Compared with Daddy and the Muscle Academy’s freeform approach to Laaksonen’s life and legacy, Tom of Finland is both more straightforward (apart from the framing device and a couple war flashbacks, its story unfolds in a linear fashion) and strangely vague about when many of its individual scenes take place. While Daddy ends on Laaksonen’s rapturous reception at the International Mr. Leather competition in 1983, Tom uses the same event as bookends, opening backstage as he’s waiting to be introduced (and feeling ambivalent about being in the spotlight) and circling back to it after he’s had a moment to think about his entire life. Karukoski and Bardy also keep Laaksonen’s fantasies to a minimum, restricting that aspect to a handful of scenes of Kake observing from the sidelines. Then again, they also have him creating the character more than a decade too early, but his line about what he needs to be inspired (“I have to have a hard-on. Then I know it’s good,” he says, echoing Samuel Fuller’s screenwriting dictum) is accurate enough since it comes straight out of the documentary.

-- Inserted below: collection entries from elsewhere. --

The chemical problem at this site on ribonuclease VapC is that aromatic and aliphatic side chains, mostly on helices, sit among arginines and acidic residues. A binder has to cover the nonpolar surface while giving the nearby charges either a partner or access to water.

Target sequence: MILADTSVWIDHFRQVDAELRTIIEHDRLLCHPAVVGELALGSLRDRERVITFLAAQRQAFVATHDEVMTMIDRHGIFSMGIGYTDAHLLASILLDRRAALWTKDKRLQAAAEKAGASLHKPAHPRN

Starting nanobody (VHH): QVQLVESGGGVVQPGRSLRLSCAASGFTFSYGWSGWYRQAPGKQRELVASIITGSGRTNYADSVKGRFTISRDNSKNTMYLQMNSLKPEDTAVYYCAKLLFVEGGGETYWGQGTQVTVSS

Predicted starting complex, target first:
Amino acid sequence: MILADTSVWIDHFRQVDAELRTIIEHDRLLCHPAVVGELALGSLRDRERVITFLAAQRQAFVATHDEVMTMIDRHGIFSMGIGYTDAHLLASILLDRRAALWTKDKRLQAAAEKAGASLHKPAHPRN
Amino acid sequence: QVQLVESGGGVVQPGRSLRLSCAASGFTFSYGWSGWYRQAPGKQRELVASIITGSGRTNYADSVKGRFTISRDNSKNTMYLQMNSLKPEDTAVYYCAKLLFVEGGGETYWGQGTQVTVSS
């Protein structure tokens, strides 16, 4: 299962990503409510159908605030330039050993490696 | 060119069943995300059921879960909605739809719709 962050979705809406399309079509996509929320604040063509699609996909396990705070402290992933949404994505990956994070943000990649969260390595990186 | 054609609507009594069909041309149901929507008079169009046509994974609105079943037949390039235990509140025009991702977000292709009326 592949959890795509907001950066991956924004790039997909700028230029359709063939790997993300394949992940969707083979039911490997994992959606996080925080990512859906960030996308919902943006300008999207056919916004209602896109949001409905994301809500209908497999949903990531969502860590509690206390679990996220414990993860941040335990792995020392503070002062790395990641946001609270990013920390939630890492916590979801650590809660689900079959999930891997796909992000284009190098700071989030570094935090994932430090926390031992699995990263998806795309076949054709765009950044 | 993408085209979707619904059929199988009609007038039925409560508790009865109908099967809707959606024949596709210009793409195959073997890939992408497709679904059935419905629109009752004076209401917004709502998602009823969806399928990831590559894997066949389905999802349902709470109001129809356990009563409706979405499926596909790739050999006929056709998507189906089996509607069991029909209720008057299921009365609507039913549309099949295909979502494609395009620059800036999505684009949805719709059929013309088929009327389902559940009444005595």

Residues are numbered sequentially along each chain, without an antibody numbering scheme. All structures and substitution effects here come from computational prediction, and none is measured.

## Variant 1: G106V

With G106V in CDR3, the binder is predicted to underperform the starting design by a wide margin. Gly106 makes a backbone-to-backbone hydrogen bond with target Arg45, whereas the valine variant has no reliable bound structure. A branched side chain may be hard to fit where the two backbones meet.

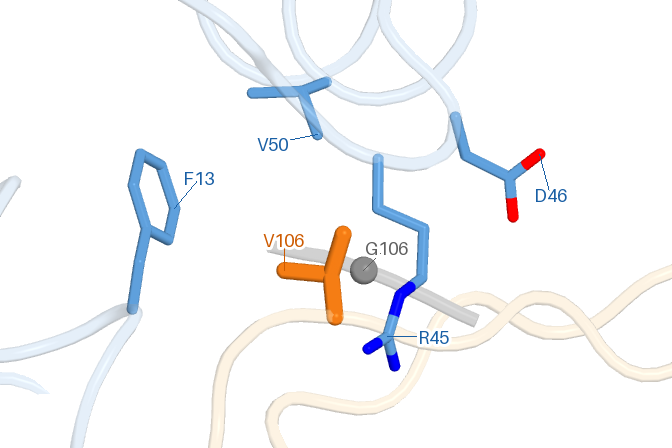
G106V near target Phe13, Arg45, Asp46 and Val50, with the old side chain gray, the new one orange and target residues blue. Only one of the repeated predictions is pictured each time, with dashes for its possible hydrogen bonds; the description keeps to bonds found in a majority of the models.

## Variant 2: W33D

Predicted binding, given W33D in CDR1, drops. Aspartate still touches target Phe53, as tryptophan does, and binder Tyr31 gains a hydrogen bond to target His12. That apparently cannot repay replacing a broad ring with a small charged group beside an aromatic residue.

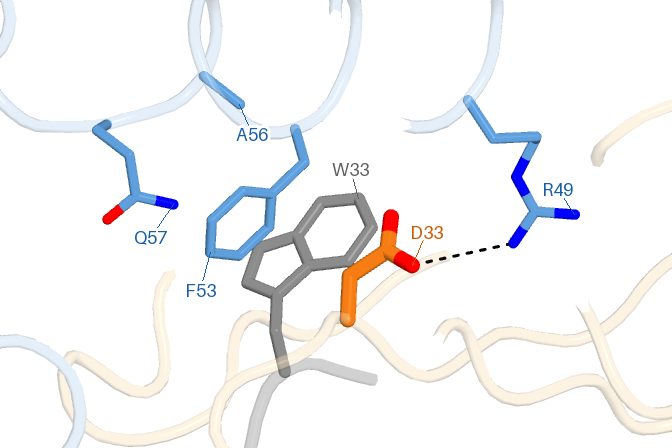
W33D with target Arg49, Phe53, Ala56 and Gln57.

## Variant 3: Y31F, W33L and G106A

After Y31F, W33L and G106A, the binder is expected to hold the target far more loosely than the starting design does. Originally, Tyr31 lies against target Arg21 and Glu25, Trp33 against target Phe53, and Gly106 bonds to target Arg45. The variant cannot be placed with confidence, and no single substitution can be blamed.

According to Tom, the key people in Laaksonen’s life were a gay officer he meets during the war, his conservative sister who never accepts his “choice,” the cute boarder who becomes his longtime companion, and his American agent who helps him take control of his publishing. Of them, though, the only one that rates a mention in Daddy is the last, Durk Dehmer, rechristened Doug in standard biopic fashion. As his host when he travels to the US, Doug is present when Laaksonen gets his first taste of how much freer life is there, exemplified by the scene set in a club full of leather men that could have been lifted straight out of Cruising (which, in turn, had used some Tom of Finland art as set dressing). “These are your men,” Doug tells him, and so they are. His acceptance of the responsibility for inspiring an entire subculture is the moment Touko makes peace with forever being Tom to them.
“Leather Bound” is currently streaming on the Criterion Channel, as is “Cruising,” which is featured in the “Queersighted: Breaking Taboos” series.